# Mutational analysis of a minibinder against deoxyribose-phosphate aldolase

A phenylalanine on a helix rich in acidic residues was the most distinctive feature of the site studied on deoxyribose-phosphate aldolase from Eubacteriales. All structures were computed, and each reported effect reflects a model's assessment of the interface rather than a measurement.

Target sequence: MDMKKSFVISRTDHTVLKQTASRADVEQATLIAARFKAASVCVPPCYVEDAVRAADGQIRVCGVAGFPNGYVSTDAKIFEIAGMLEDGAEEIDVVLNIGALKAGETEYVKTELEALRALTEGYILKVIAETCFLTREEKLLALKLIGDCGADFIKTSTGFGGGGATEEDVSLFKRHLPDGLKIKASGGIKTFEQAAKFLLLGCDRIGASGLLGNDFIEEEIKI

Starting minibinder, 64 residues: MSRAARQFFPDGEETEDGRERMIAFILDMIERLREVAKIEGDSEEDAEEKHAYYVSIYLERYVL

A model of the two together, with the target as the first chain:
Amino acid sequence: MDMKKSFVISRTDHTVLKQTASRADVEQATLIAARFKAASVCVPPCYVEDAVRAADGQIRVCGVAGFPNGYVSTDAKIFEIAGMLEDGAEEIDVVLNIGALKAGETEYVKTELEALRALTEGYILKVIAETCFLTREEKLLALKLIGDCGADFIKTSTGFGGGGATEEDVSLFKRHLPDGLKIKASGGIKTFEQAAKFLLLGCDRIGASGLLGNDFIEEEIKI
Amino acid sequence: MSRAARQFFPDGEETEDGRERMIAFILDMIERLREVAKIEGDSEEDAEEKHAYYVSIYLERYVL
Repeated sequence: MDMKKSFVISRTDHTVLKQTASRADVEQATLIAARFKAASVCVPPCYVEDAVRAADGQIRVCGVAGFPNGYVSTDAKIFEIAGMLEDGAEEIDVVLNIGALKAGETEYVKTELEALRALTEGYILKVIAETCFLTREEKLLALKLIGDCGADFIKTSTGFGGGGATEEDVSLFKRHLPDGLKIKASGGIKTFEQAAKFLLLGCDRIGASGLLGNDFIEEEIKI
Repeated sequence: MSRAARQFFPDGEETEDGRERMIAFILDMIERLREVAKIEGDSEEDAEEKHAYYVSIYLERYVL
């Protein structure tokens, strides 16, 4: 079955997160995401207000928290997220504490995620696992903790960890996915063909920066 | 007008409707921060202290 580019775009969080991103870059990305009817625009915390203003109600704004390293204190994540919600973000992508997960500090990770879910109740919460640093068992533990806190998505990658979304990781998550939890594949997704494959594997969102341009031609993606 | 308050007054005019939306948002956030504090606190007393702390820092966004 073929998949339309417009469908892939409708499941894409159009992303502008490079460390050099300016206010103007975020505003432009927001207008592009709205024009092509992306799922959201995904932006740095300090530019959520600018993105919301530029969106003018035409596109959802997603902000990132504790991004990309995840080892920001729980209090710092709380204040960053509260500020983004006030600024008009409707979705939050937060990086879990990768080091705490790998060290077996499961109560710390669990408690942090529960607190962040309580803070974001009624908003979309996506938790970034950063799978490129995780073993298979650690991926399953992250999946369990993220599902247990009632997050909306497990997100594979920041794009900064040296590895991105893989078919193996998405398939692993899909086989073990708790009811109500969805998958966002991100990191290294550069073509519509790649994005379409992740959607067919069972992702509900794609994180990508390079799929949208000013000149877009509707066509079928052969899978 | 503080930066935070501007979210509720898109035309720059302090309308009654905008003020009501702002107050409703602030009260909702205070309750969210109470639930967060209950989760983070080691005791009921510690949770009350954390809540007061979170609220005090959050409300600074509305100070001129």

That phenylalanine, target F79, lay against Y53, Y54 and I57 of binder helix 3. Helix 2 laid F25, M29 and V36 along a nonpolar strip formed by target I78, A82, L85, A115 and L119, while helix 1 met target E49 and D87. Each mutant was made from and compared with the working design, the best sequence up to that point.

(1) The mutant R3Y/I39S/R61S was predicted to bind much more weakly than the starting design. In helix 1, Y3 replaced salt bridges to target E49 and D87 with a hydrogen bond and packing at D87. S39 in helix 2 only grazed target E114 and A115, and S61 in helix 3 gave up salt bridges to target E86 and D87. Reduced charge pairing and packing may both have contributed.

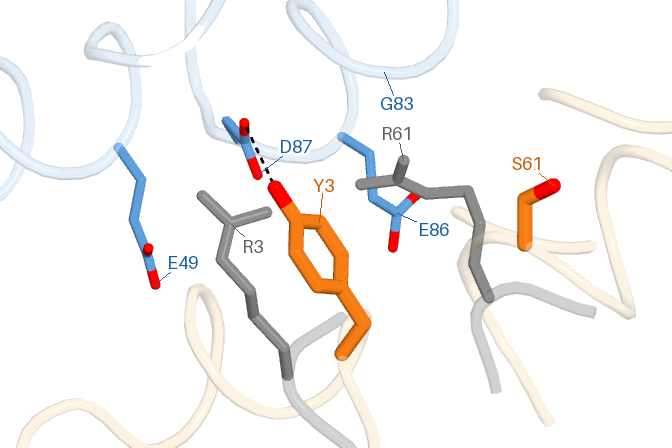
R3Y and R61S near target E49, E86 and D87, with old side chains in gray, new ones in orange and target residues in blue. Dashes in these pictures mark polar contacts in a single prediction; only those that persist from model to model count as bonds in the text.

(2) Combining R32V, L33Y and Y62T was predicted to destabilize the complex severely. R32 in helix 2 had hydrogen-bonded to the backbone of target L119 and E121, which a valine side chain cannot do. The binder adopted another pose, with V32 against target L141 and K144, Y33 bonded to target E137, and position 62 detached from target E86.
________________________________________
**GOAL OF THE EXERCISE:** Once the pictures are dropped, repeat the data above exactly.

**EXERCISE OUTPUT:**
# Mutational analysis of a minibinder against deoxyribose-phosphate aldolase

A phenylalanine on a helix rich in acidic residues was the most distinctive feature of the site studied on deoxyribose-phosphate aldolase from Eubacteriales. All structures were computed, and each reported effect reflects a model's assessment of the interface rather than a measurement.

Target sequence: MDMKKSFVISRTDHTVLKQTASRADVEQATLIAARFKAASVCVPPCYVEDAVRAADGQIRVCGVAGFPNGYVSTDAKIFEIAGMLEDGAEEIDVVLNIGALKAGETEYVKTELEALRALTEGYILKVIAETCFLTREEKLLALKLIGDCGADFIKTSTGFGGGGATEEDVSLFKRHLPDGLKIKASGGIKTFEQAAKFLLLGCDRIGASGLLGNDFIEEEIKI

Starting minibinder, 64 residues: MSRAARQFFPDGEETEDGRERMIAFILDMIERLREVAKIEGDSEEDAEEKHAYYVSIYLERYVL

A model of the two together, with the target as the first chain:
Amino acid sequence: MDMKKSFVISRTDHTVLKQTASRADVEQATLIAARFKAASVCVPPCYVEDAVRAADGQIRVCGVAGFPNGYVSTDAKIFEIAGMLEDGAEEIDVVLNIGALKAGETEYVKTELEALRALTEGYILKVIAETCFLTREEKLLALKLIGDCGADFIKTSTGFGGGGATEEDVSLFKRHLPDGLKIKASGGIKTFEQAAKFLLLGCDRIGASGLLGNDFIEEEIKI
Amino acid sequence: MSRAARQFFPDGEETEDGRERMIAFILDMIERLREVAKIEGDSEEDAEEKHAYYVSIYLERYVL
Repeated sequence: MDMKKSFVISRTDHTVLKQTASRADVEQATLIAARFKAASVCVPPCYVEDAVRAADGQIRVCGVAGFPNGYVSTDAKIFEIAGMLEDGAEEIDVVLNIGALKAGETEYVKTELEALRALTEGYILKVIAETCFLTREEKLLALKLIGDCGADFIKTSTGFGGGGATEEDVSLFKRHLPDGLKIKASGGIKTFEQAAKFLLLGCDRIGASGLLGNDFIEEEIKI
Repeated sequence: MSRAARQFFPDGEETEDGRERMIAFILDMIERLREVAKIEGDSEEDAEEKHAYYVSIYLERYVL
């Protein structure tokens, strides 16, 4: 079955997160995401207000928290997220504490995620696992903790960890996915063909920066 | 007008409707921060202290 580019775009969080991103870059990305009817625009915390203003109600704004390293204190994540919600973000992508997960500090990770879910109740919460640093068992533990806190998505990658979304990781998550939890594949997704494959594997969102341009031609993606 | 308050007054005019939306948002956030504090606190007393702390820092966004 073929998949339309417009469908892939409708499941894409159009992303502008490079460390050099300016206010103007975020505003432009927001207008592009709205024009092509992306799922959201995904932006740095300090530019959520600018993105919301530029969106003018035409596109959802997603902000990132504790991004990309995840080892920001729980209090710092709380204040960053509260500020983004006030600024008009409707979705939050937060990086879990990768080091705490790998060290077996499961109560710390669990408690942090529960607190962040309580803070974001009624908003979309996506938790970034950063799978490129995780073993298979650690991926399953992250999946369990993220599902247990009632997050909306497990997100594979920041794009900064040296590895991105893989078919193996998405398939692993899909086989073990708790009811109500969805998958966002991100990191290294550069073509519509790649994005379409992740959607067919069972992702509900794609994180990508390079799929949208000013000149877009509707066509079928052969899978 | 503080930066935070501007979210509720898109035309720059302090309308009654905008003020009501702002107050409703602030009260909702205070309750969210109470639930967060209950989760983070080691005791009921510690949770009350954390809540007061979170609220005090959050409300600074509305100070001129």

That phenylalanine, target F79, lay against Y53, Y54 and I57 of binder helix 3. Helix 2 laid F25, M29 and V36 along a nonpolar strip formed by target I78, A82, L85, A115 and L119, while helix 1 met target E49 and D87. Each mutant was made from and compared with the working design, the best sequence up to that point.

(1) The mutant R3Y/I39S/R61S was predicted to bind much more weakly than the starting design. In helix 1, Y3 replaced salt bridges to target E49 and D87 with a hydrogen bond and packing at D87. S39 in helix 2 only grazed target E114 and A115, and S61 in helix 3 gave up salt bridges to target E86 and D87. Reduced charge pairing and packing may both have contributed.

R3Y and R61S near target E49, E86 and D87, with old side chains in gray, new ones in orange and target residues in blue. Dashes in these pictures mark polar contacts in a single prediction; only those that persist from model to model count as bonds in the text.

(2) Combining R32V, L33Y and Y62T was predicted to destabilize the complex severely. R32 in helix 2 had hydrogen-bonded to the backbone of target L119 and E121, which a valine side chain cannot do. The binder adopted another pose, with V32 against target L141 and K144, Y33 bonded to target E137, and position 62 detached from target E86.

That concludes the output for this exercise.